Posted: November 16, 2011 in Social Media ROI
Tags: , , , , , , ,

Unless you have been living in a very deep cave for the last five years, you will be familiar with the term Social Media. It’s also likely that you will be very familiar with the concept of ROI (return on investment), as well as have a pretty good handle on how to measure it within your business on the more traditional types of investment you make.  However, do you know how to measure your Social Media ROI?

In many instances Social Media and marketing strategists constantly struggle to deliver what the ROI is of a particular Social Media campaign or worse, their Social Media efforts as a whole. The problem with this is that it’s an impossible question to answer if you don’t first set measurable and timed goals upfront. That’s right, before you even decide to dabble in Social Media, you should be asking your boss or client what s/he is expecting out of your Social Media efforts. Is it more customers? More web hits? More video views? An increase in customer satisfaction? When you know what the goals are, you can easily the success of each campaign you run.

For example, if your goal is to use campaign budget X to get Y more sales via Facebook, then your Social Media objectives are likely to be two-fold. The first – increasing the number of Facebook fans you have by X% within X time period. The second – convert new and existing customers in to new sales by X%, during the same time period.

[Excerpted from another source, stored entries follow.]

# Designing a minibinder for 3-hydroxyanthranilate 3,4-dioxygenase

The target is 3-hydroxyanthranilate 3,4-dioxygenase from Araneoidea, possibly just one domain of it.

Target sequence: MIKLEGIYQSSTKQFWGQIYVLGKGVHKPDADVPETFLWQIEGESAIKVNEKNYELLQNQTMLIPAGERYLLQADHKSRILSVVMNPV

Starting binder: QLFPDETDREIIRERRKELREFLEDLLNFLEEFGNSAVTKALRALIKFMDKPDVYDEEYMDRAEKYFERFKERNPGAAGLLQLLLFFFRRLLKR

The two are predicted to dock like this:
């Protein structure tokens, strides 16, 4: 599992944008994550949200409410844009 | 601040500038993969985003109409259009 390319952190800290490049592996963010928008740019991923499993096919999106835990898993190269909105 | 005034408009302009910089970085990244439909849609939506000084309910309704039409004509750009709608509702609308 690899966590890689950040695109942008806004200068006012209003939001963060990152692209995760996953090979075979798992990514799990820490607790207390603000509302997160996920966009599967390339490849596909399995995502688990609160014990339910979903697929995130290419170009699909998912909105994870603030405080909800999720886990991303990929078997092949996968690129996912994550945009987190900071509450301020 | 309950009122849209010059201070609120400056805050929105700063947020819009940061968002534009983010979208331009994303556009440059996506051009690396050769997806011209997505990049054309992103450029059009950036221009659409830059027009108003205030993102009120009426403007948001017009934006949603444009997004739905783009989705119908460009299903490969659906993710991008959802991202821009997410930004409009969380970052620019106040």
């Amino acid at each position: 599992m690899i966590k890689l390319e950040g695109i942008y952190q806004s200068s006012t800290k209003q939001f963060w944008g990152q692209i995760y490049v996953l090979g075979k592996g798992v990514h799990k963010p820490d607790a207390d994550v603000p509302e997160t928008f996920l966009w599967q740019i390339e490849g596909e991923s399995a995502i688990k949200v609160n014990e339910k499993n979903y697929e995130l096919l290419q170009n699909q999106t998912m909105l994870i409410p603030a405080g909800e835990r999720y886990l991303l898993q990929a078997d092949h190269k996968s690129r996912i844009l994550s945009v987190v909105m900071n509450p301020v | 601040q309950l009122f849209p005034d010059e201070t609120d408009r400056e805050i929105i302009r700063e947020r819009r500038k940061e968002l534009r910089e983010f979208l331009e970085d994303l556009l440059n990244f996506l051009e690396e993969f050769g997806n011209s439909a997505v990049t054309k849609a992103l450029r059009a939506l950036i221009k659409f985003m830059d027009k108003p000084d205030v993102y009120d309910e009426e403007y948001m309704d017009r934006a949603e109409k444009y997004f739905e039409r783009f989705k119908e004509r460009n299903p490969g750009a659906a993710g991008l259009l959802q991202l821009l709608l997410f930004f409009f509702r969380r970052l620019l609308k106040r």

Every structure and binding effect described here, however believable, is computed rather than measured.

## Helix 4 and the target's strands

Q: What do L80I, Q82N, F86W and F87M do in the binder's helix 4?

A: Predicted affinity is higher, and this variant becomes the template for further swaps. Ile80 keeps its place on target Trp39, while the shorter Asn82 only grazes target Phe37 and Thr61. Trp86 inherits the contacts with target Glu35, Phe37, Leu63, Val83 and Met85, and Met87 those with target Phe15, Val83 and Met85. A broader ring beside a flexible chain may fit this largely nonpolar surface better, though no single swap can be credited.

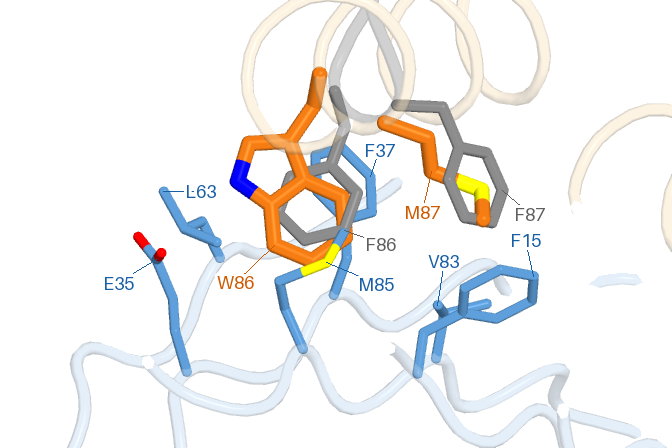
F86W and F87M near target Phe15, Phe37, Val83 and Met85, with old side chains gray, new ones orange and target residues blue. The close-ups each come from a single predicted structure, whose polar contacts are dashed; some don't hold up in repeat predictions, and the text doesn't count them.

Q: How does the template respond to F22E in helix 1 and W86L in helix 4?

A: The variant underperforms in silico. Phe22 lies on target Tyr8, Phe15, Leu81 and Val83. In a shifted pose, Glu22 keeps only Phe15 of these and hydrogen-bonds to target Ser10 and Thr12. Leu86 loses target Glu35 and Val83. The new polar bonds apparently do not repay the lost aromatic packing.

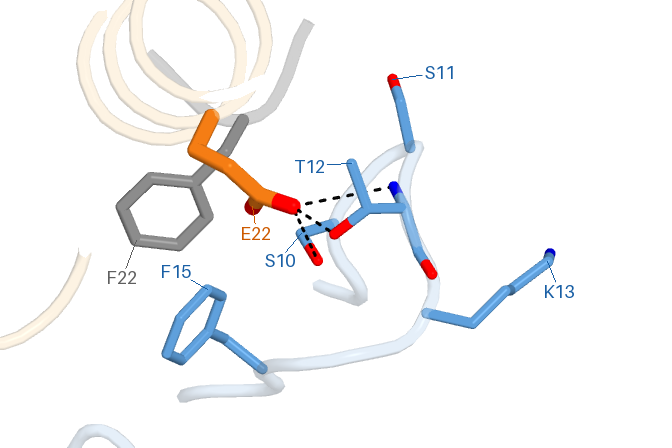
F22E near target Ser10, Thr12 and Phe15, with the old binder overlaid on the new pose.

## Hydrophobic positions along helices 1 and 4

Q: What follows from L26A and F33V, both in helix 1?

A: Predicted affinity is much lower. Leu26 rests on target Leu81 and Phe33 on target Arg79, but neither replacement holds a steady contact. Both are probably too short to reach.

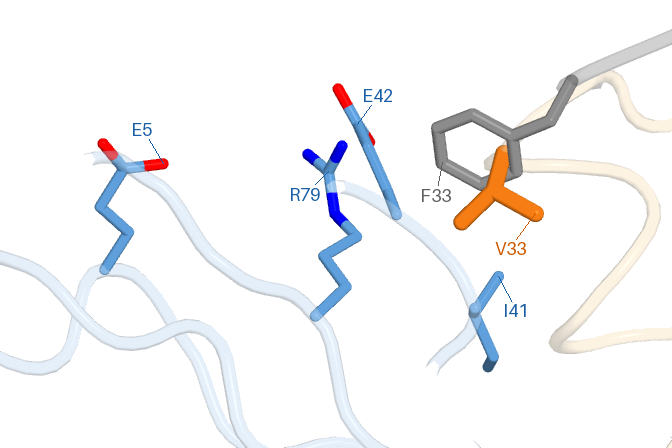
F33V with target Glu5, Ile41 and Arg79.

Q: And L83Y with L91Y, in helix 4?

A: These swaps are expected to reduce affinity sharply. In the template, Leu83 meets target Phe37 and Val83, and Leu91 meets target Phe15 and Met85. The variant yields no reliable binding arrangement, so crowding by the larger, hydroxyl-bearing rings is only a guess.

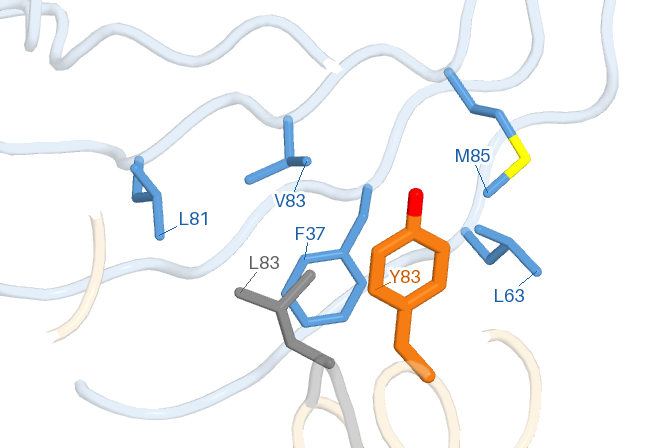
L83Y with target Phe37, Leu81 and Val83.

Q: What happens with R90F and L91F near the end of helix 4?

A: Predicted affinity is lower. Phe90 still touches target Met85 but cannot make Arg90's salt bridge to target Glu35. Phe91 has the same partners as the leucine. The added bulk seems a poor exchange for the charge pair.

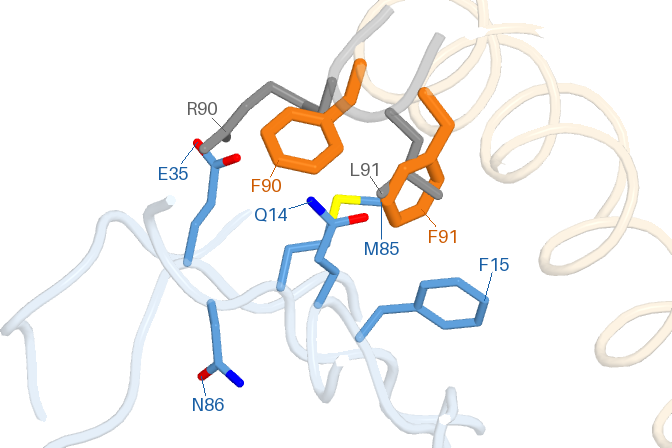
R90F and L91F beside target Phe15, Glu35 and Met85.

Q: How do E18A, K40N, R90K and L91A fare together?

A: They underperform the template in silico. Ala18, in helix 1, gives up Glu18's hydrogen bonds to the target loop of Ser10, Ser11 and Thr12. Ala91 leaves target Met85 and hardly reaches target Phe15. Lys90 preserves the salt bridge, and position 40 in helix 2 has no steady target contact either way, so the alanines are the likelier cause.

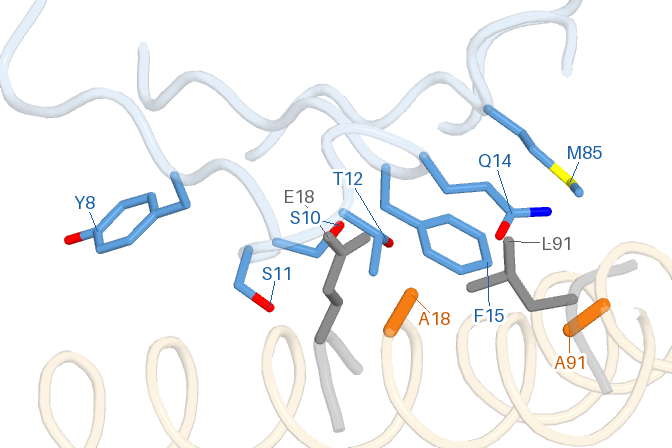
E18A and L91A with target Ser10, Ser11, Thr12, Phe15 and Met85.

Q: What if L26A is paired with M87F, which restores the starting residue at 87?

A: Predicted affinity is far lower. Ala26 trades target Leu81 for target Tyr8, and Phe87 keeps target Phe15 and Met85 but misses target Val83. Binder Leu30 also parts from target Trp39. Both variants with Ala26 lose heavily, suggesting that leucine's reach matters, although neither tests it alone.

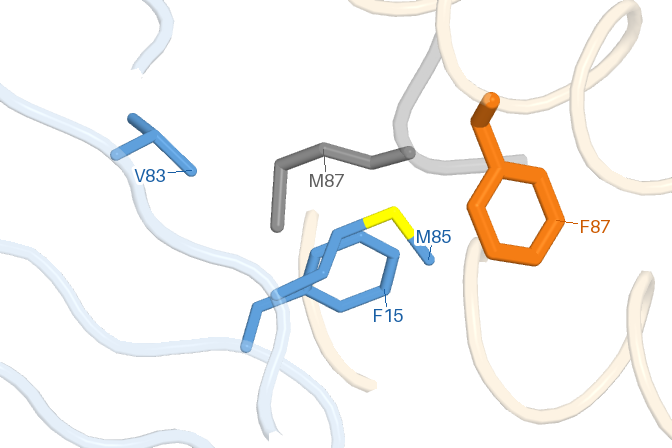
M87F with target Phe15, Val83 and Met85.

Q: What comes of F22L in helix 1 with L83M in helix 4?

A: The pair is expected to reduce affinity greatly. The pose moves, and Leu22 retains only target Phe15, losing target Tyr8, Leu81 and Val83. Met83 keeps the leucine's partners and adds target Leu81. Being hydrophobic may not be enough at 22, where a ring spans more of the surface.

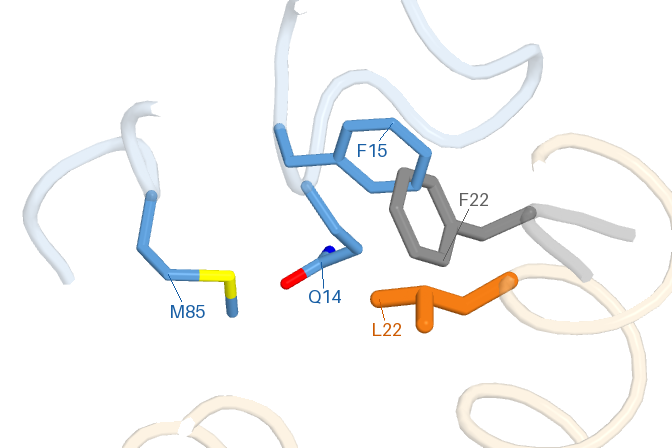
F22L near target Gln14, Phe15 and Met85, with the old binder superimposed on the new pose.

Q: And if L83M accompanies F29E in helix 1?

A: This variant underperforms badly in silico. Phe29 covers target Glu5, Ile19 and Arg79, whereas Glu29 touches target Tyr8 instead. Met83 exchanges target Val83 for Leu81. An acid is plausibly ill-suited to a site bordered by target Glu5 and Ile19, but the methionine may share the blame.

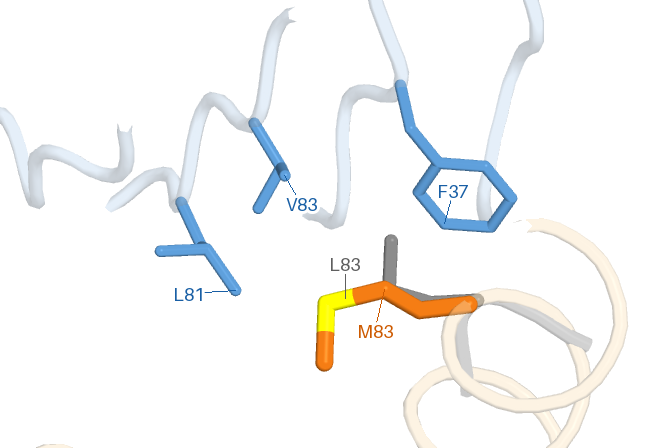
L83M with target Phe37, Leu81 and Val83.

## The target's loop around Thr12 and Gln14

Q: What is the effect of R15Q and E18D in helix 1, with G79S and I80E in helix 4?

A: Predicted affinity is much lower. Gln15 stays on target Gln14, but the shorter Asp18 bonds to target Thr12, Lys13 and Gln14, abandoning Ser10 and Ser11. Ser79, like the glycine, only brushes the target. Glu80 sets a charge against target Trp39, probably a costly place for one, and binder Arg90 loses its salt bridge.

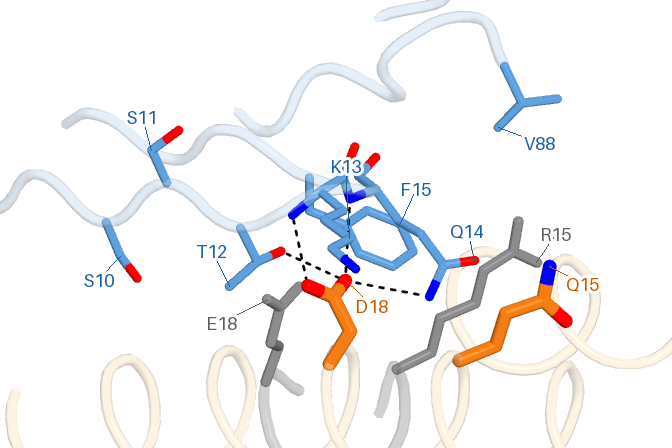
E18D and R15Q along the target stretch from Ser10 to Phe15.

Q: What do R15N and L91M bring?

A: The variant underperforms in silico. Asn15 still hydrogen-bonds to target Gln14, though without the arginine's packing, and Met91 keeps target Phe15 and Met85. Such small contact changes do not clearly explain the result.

  • First take the # of Facebook fans you currently have (let’s say 1,000) and let’s say you’ve worked out that to meet your objectives you need to increase this number by 10%. That means you need to increase fans to 1,100. And let’s assume you want to do all of this within 2 weeks.
  • You create a promotion and/or some other strategy to increase fans that costs you X from your budget of Y. You get 80 more fans and your total fans now stand at 1,080. You’ve increased your fans by 8%.
  • Now let’s say the rest of budget Y you decide to use to drive sales by offsetting the cost of using a general 20% online promotion your company is running when customers spend $200 or more. You decide you are going to track this promotion with two separate bit.ly URLs for Facebook (one link for new and one for existing fans) so that you can tell which sales specifically came through promoting it via you Facebook fan page.
  • Let’s say 80 sales in total are generated via your website and through Google Analytics you see that 16 people came from your bit.ly Facebook URLs (12 new Facebook fans and 4 existing), increasing overall sales by 20%. Now armed with the results of your campaign you can review its success and ROI against the goals you initially set.  In addition to this you can compare your Social Media ROI against more traditional marketing methods that you client / company use to establish which channels may be more effective and warrant more investment in the future, to give better returns.


This is how you can simply calculate Social Media ROI for every campaign you run. The key is to set measurable goals from the outset.

In addition to the tangible ROI you can get from your Social Media campaigns, its important to realise that there is longer-term, less tangible benefits that your brand can benefit from, such as more people spreading positive messages about a brand online within both personal and professional networks.

Remember – once you set the measurable and timed goals for each of your Social Media campaigns you will be able to effectively develop simple strategies to measure success and develop clear ROI.